- WORK TO BE COMPLETED
Pictures in the records below are skipped; the rest is copied exactly.

[[ GIVEN DATA open ]]

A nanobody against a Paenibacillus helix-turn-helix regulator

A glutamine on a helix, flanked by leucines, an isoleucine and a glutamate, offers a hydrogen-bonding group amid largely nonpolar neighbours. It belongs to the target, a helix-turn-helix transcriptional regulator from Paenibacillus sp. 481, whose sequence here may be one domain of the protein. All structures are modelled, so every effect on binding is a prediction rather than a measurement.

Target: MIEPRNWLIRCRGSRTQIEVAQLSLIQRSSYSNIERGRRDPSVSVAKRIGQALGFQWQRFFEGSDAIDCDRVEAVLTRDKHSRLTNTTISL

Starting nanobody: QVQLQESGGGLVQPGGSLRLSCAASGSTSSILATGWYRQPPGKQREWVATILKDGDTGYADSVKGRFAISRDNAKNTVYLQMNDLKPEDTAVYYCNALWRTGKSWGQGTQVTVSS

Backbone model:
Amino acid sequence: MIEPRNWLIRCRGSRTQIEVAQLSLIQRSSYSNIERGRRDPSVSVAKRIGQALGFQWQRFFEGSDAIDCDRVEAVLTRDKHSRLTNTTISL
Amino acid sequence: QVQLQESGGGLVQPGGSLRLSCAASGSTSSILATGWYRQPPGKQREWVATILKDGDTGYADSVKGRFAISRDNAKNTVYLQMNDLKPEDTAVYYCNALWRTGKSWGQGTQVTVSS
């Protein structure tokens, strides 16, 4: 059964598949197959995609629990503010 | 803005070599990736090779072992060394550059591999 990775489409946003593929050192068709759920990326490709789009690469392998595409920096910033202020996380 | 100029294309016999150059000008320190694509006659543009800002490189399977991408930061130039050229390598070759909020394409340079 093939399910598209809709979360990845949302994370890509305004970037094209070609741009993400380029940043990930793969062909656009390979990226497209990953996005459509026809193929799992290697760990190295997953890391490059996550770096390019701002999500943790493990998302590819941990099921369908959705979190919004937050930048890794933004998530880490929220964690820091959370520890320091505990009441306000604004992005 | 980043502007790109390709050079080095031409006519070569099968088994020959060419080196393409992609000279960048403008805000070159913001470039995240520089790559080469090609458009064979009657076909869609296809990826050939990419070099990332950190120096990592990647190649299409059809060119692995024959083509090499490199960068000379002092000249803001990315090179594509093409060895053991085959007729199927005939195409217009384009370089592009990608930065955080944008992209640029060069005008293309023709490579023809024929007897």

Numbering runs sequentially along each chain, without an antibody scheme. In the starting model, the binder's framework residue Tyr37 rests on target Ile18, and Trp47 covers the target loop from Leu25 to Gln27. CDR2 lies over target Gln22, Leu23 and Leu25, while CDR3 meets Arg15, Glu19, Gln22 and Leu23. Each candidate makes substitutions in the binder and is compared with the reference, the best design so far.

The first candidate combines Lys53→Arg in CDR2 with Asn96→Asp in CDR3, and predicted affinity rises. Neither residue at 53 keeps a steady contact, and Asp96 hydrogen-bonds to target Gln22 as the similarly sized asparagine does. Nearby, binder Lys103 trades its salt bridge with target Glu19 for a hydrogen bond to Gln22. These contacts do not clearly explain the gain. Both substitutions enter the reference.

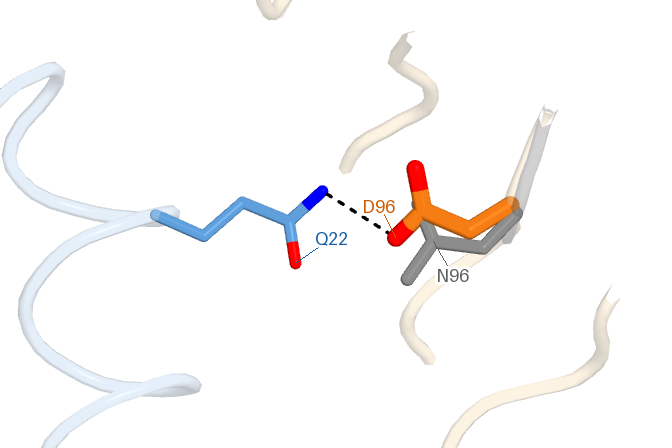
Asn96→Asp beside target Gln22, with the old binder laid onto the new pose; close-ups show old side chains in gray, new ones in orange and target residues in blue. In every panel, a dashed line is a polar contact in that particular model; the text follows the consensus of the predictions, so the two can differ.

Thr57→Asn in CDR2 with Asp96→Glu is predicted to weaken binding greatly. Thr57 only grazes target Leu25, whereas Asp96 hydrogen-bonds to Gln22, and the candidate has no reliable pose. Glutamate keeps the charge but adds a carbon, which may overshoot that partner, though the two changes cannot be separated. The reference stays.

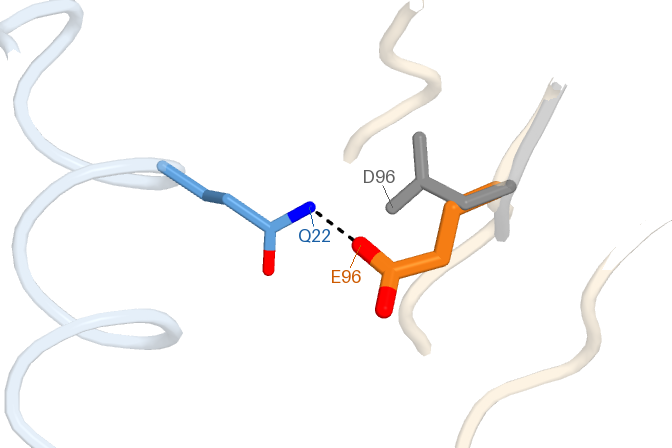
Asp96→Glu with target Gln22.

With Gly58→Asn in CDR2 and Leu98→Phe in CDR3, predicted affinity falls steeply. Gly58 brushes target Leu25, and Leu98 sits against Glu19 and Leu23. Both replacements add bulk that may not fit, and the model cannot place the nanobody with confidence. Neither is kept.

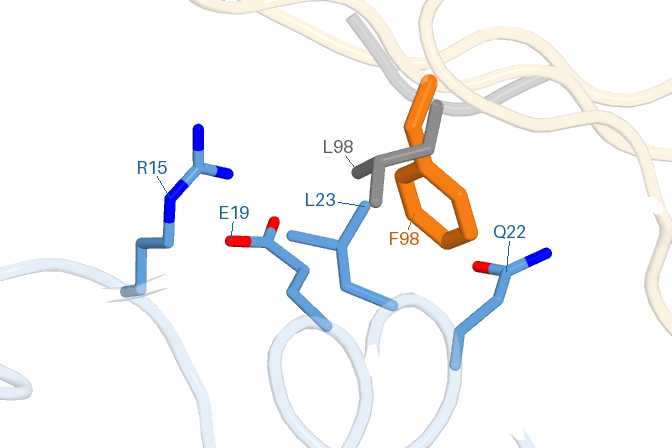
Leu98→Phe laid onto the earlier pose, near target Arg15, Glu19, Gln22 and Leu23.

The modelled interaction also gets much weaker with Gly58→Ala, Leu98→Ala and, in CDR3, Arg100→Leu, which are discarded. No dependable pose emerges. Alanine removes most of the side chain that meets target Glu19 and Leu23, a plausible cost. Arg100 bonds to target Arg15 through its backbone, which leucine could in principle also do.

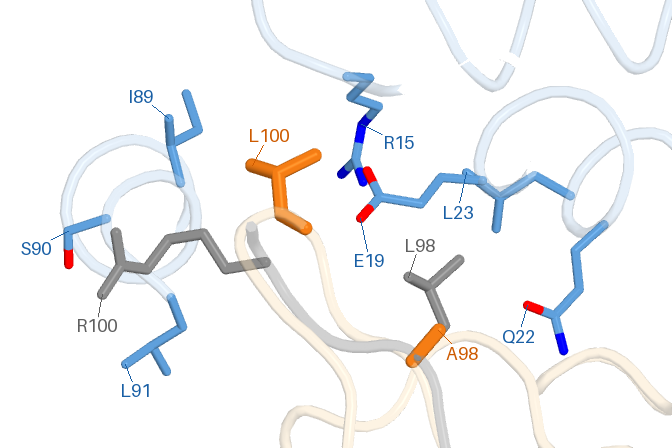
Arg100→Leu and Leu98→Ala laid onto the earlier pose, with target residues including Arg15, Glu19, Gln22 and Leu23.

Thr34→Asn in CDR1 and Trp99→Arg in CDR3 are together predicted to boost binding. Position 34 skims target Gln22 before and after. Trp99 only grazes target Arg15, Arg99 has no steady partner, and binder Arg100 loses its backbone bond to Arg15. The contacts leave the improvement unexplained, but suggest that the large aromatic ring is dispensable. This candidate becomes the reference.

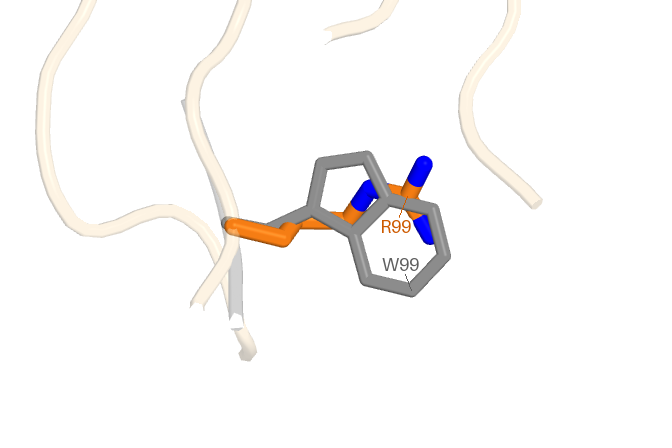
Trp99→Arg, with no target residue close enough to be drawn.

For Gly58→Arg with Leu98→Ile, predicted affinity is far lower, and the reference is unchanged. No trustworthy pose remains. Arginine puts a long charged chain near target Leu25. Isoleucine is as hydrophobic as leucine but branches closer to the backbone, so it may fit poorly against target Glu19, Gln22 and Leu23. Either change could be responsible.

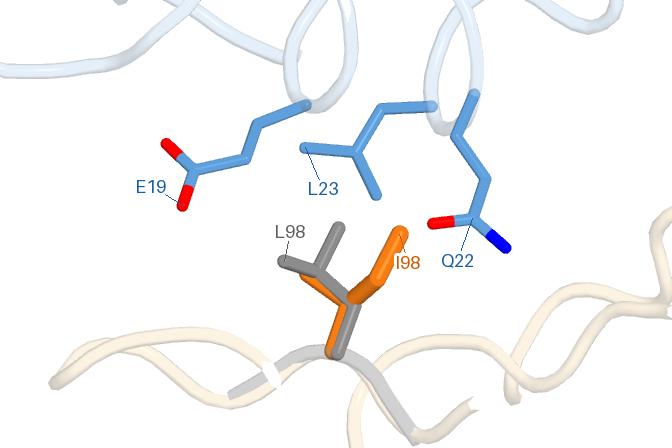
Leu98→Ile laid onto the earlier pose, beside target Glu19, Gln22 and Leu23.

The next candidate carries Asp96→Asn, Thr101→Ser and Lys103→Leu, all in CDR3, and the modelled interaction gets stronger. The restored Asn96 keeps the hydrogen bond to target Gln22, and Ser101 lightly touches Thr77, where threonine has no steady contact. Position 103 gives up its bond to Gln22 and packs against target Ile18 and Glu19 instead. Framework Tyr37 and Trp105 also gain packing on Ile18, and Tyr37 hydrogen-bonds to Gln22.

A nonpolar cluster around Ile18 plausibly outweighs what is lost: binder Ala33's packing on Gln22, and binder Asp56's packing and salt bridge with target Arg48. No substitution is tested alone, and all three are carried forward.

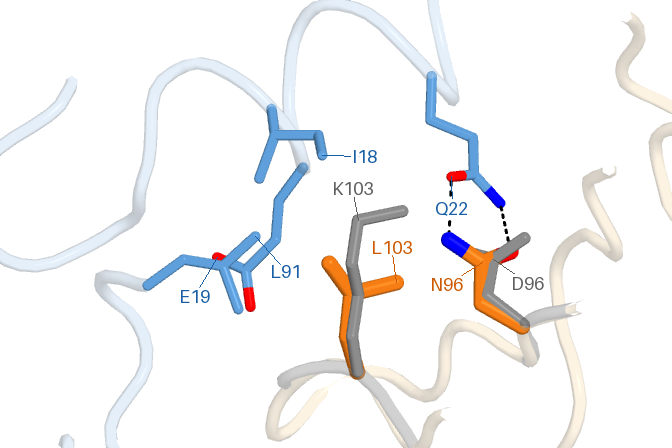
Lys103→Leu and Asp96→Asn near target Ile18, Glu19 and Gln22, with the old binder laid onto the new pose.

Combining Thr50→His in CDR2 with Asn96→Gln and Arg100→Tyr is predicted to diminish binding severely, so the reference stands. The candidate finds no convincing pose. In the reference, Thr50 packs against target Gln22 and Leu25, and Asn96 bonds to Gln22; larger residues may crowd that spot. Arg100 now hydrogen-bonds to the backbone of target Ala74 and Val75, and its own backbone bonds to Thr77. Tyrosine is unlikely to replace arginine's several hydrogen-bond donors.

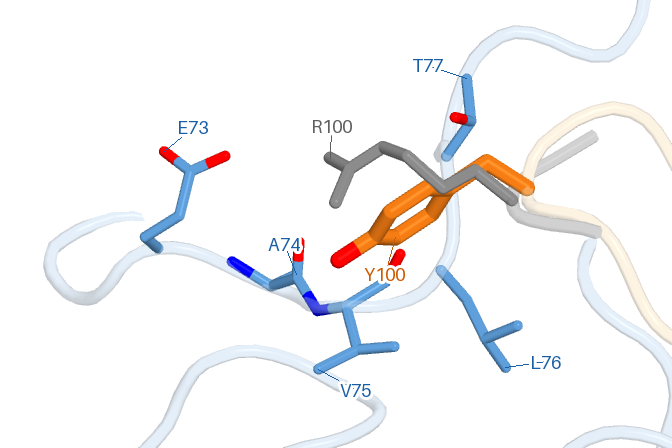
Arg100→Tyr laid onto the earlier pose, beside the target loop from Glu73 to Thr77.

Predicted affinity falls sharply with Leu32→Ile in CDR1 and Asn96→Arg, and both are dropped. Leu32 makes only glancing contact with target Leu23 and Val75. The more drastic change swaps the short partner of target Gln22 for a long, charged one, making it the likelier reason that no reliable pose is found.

[[ GIVEN DATA closed ]]

- SOLUTION TO THIS PROBLEM
A nanobody against a Paenibacillus helix-turn-helix regulator

A glutamine on a helix, flanked by leucines, an isoleucine and a glutamate, offers a hydrogen-bonding group amid largely nonpolar neighbours. It belongs to the target, a helix-turn-helix transcriptional regulator from Paenibacillus sp. 481, whose sequence here may be one domain of the protein. All structures are modelled, so every effect on binding is a prediction rather than a measurement.

Target: MIEPRNWLIRCRGSRTQIEVAQLSLIQRSSYSNIERGRRDPSVSVAKRIGQALGFQWQRFFEGSDAIDCDRVEAVLTRDKHSRLTNTTISL

Starting nanobody: QVQLQESGGGLVQPGGSLRLSCAASGSTSSILATGWYRQPPGKQREWVATILKDGDTGYADSVKGRFAISRDNAKNTVYLQMNDLKPEDTAVYYCNALWRTGKSWGQGTQVTVSS

Backbone model:
Amino acid sequence: MIEPRNWLIRCRGSRTQIEVAQLSLIQRSSYSNIERGRRDPSVSVAKRIGQALGFQWQRFFEGSDAIDCDRVEAVLTRDKHSRLTNTTISL
Amino acid sequence: QVQLQESGGGLVQPGGSLRLSCAASGSTSSILATGWYRQPPGKQREWVATILKDGDTGYADSVKGRFAISRDNAKNTVYLQMNDLKPEDTAVYYCNALWRTGKSWGQGTQVTVSS
């Protein structure tokens, strides 16, 4: 059964598949197959995609629990503010 | 803005070599990736090779072992060394550059591999 990775489409946003593929050192068709759920990326490709789009690469392998595409920096910033202020996380 | 100029294309016999150059000008320190694509006659543009800002490189399977991408930061130039050229390598070759909020394409340079 093939399910598209809709979360990845949302994370890509305004970037094209070609741009993400380029940043990930793969062909656009390979990226497209990953996005459509026809193929799992290697760990190295997953890391490059996550770096390019701002999500943790493990998302590819941990099921369908959705979190919004937050930048890794933004998530880490929220964690820091959370520890320091505990009441306000604004992005 | 980043502007790109390709050079080095031409006519070569099968088994020959060419080196393409992609000279960048403008805000070159913001470039995240520089790559080469090609458009064979009657076909869609296809990826050939990419070099990332950190120096990592990647190649299409059809060119692995024959083509090499490199960068000379002092000249803001990315090179594509093409060895053991085959007729199927005939195409217009384009370089592009990608930065955080944008992209640029060069005008293309023709490579023809024929007897």

Numbering runs sequentially along each chain, without an antibody scheme. In the starting model, the binder's framework residue Tyr37 rests on target Ile18, and Trp47 covers the target loop from Leu25 to Gln27. CDR2 lies over target Gln22, Leu23 and Leu25, while CDR3 meets Arg15, Glu19, Gln22 and Leu23. Each candidate makes substitutions in the binder and is compared with the reference, the best design so far.

The first candidate combines Lys53→Arg in CDR2 with Asn96→Asp in CDR3, and predicted affinity rises. Neither residue at 53 keeps a steady contact, and Asp96 hydrogen-bonds to target Gln22 as the similarly sized asparagine does. Nearby, binder Lys103 trades its salt bridge with target Glu19 for a hydrogen bond to Gln22. These contacts do not clearly explain the gain. Both substitutions enter the reference.

Asn96→Asp beside target Gln22, with the old binder laid onto the new pose; close-ups show old side chains in gray, new ones in orange and target residues in blue. In every panel, a dashed line is a polar contact in that particular model; the text follows the consensus of the predictions, so the two can differ.

Thr57→Asn in CDR2 with Asp96→Glu is predicted to weaken binding greatly. Thr57 only grazes target Leu25, whereas Asp96 hydrogen-bonds to Gln22, and the candidate has no reliable pose. Glutamate keeps the charge but adds a carbon, which may overshoot that partner, though the two changes cannot be separated. The reference stays.

Asp96→Glu with target Gln22.

With Gly58→Asn in CDR2 and Leu98→Phe in CDR3, predicted affinity falls steeply. Gly58 brushes target Leu25, and Leu98 sits against Glu19 and Leu23. Both replacements add bulk that may not fit, and the model cannot place the nanobody with confidence. Neither is kept.

Leu98→Phe laid onto the earlier pose, near target Arg15, Glu19, Gln22 and Leu23.

The modelled interaction also gets much weaker with Gly58→Ala, Leu98→Ala and, in CDR3, Arg100→Leu, which are discarded. No dependable pose emerges. Alanine removes most of the side chain that meets target Glu19 and Leu23, a plausible cost. Arg100 bonds to target Arg15 through its backbone, which leucine could in principle also do.

Arg100→Leu and Leu98→Ala laid onto the earlier pose, with target residues including Arg15, Glu19, Gln22 and Leu23.

Thr34→Asn in CDR1 and Trp99→Arg in CDR3 are together predicted to boost binding. Position 34 skims target Gln22 before and after. Trp99 only grazes target Arg15, Arg99 has no steady partner, and binder Arg100 loses its backbone bond to Arg15. The contacts leave the improvement unexplained, but suggest that the large aromatic ring is dispensable. This candidate becomes the reference.

Trp99→Arg, with no target residue close enough to be drawn.

For Gly58→Arg with Leu98→Ile, predicted affinity is far lower, and the reference is unchanged. No trustworthy pose remains. Arginine puts a long charged chain near target Leu25. Isoleucine is as hydrophobic as leucine but branches closer to the backbone, so it may fit poorly against target Glu19, Gln22 and Leu23. Either change could be responsible.

Leu98→Ile laid onto the earlier pose, beside target Glu19, Gln22 and Leu23.

The next candidate carries Asp96→Asn, Thr101→Ser and Lys103→Leu, all in CDR3, and the modelled interaction gets stronger. The restored Asn96 keeps the hydrogen bond to target Gln22, and Ser101 lightly touches Thr77, where threonine has no steady contact. Position 103 gives up its bond to Gln22 and packs against target Ile18 and Glu19 instead. Framework Tyr37 and Trp105 also gain packing on Ile18, and Tyr37 hydrogen-bonds to Gln22.

A nonpolar cluster around Ile18 plausibly outweighs what is lost: binder Ala33's packing on Gln22, and binder Asp56's packing and salt bridge with target Arg48. No substitution is tested alone, and all three are carried forward.

Lys103→Leu and Asp96→Asn near target Ile18, Glu19 and Gln22, with the old binder laid onto the new pose.

Combining Thr50→His in CDR2 with Asn96→Gln and Arg100→Tyr is predicted to diminish binding severely, so the reference stands. The candidate finds no convincing pose. In the reference, Thr50 packs against target Gln22 and Leu25, and Asn96 bonds to Gln22; larger residues may crowd that spot. Arg100 now hydrogen-bonds to the backbone of target Ala74 and Val75, and its own backbone bonds to Thr77. Tyrosine is unlikely to replace arginine's several hydrogen-bond donors.

Arg100→Tyr laid onto the earlier pose, beside the target loop from Glu73 to Thr77.

Predicted affinity falls sharply with Leu32→Ile in CDR1 and Asn96→Arg, and both are dropped. Leu32 makes only glancing contact with target Leu23 and Val75. The more drastic change swaps the short partner of target Gln22 for a long, charged one, making it the likelier reason that no reliable pose is found.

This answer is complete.